The end result was ’84’s ‘World Destruction’ with Bambaataa’s side-project Time Zone. A bombastic groove of chunky drums and processed guitar belligerently seizing your attention with funky angst, the track serves as a perfect cultural document of the New York scene, plus the international political turmoil of the era.

A lyrical spew of end-times paranoia and governmental brainwashing, “The human race is becoming a disgrace. Nationalities are fighting with each other. Why is this? Because the system tells you. Putting people in faceless categories. Knowledge isn’t what it used to be” the pair spit, channelling the febrile Cold War tensions and the neoliberal shifts taking place across the Western world.

Lydon’s flirtation with rap was mused with self-deprecation: “The rap thing hadn’t really existed until that point, but I related it to Jamaican toasting, which I loved. I didn’t mind singing someone else’s lyrics because the Pistols covered Who songs. The difficult bit is making them sound poignant and relevant … so I was over-enunciating, exploiting every word.”

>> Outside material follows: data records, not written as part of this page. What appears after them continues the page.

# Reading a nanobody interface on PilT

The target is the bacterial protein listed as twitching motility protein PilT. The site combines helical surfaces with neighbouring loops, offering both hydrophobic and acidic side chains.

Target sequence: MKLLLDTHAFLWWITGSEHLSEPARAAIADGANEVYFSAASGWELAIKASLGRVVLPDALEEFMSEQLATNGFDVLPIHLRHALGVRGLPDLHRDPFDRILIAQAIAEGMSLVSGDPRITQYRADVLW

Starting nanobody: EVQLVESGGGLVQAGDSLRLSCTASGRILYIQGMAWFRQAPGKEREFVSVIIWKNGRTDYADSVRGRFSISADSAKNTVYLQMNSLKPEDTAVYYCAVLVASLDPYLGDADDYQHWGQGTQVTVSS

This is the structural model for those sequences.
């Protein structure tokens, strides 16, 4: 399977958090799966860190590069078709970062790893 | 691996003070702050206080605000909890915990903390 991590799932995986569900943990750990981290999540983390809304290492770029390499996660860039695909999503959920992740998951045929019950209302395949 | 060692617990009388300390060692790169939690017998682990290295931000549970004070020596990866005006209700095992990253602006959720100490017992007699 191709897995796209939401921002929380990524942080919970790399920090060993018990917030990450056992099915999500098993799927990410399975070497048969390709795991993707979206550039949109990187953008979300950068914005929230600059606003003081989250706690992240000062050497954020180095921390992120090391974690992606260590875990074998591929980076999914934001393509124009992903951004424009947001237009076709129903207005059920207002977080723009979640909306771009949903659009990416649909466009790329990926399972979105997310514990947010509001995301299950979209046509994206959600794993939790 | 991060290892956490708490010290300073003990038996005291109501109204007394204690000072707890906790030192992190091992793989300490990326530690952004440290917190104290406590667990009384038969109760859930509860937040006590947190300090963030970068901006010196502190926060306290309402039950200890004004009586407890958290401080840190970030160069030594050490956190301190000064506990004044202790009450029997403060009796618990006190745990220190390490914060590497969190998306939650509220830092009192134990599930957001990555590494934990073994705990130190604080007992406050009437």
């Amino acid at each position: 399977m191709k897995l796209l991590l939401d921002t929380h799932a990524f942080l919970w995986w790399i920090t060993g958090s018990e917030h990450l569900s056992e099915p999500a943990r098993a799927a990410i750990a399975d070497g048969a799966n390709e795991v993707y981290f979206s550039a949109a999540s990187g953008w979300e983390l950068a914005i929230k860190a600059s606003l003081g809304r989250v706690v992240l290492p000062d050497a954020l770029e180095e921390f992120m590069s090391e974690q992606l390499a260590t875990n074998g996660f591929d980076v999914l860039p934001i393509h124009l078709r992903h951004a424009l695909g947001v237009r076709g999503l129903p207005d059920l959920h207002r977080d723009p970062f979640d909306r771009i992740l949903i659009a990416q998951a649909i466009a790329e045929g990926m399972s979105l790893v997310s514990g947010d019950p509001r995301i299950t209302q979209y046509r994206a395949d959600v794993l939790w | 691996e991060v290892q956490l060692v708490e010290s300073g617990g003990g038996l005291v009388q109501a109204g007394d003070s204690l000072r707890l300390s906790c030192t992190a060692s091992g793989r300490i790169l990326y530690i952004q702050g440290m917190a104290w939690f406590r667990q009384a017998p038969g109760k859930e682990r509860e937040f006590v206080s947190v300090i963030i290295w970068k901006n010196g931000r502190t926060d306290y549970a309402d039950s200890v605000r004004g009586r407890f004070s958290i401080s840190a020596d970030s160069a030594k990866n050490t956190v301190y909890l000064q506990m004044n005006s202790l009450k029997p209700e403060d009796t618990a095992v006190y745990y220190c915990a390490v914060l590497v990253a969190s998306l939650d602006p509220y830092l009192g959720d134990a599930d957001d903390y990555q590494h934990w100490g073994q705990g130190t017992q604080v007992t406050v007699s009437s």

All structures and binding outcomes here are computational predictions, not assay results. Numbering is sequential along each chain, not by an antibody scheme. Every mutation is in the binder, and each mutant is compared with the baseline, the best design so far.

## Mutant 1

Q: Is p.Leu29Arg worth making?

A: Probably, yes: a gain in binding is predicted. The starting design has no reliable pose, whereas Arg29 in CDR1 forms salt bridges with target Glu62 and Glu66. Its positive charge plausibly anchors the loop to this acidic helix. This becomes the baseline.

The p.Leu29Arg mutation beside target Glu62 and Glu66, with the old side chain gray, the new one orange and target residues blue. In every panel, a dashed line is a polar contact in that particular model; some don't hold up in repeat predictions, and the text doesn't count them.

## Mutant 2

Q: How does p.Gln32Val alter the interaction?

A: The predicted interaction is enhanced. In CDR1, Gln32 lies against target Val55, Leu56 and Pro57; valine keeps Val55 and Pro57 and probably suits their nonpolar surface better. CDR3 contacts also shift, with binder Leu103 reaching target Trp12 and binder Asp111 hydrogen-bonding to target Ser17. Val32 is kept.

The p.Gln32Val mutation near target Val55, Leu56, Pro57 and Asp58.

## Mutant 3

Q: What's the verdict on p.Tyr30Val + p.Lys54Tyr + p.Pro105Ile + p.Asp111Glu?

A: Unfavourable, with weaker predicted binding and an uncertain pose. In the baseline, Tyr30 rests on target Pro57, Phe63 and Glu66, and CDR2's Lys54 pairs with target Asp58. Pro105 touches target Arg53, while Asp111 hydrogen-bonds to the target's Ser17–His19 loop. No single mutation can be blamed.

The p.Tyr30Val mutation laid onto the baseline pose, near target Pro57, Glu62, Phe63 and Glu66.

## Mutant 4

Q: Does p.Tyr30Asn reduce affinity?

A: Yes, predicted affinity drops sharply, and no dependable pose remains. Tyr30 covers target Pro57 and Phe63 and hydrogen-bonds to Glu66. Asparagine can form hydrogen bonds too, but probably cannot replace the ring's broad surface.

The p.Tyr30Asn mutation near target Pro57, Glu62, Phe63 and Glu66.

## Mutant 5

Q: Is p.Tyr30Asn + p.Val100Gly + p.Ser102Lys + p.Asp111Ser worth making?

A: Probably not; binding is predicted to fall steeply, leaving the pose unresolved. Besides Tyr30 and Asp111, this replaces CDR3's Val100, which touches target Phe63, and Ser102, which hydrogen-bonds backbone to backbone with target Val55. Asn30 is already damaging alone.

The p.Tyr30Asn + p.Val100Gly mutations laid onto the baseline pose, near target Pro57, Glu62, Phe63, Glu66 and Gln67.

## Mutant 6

Both artists are now seen very differently from those who formerly admired them. A string of child abuse allegations resulted in Bambaataa’s expulsion from Zulu Nation, and Lydon’s embrace of the MAGA right has eroded the respect he once demanded with his forthright opinion on a range of social topics. Despite such disappointments, ‘World Destruction’ still stands as an important document of organic, musical cross-pollination and a time when politics and pop saw merit in each other.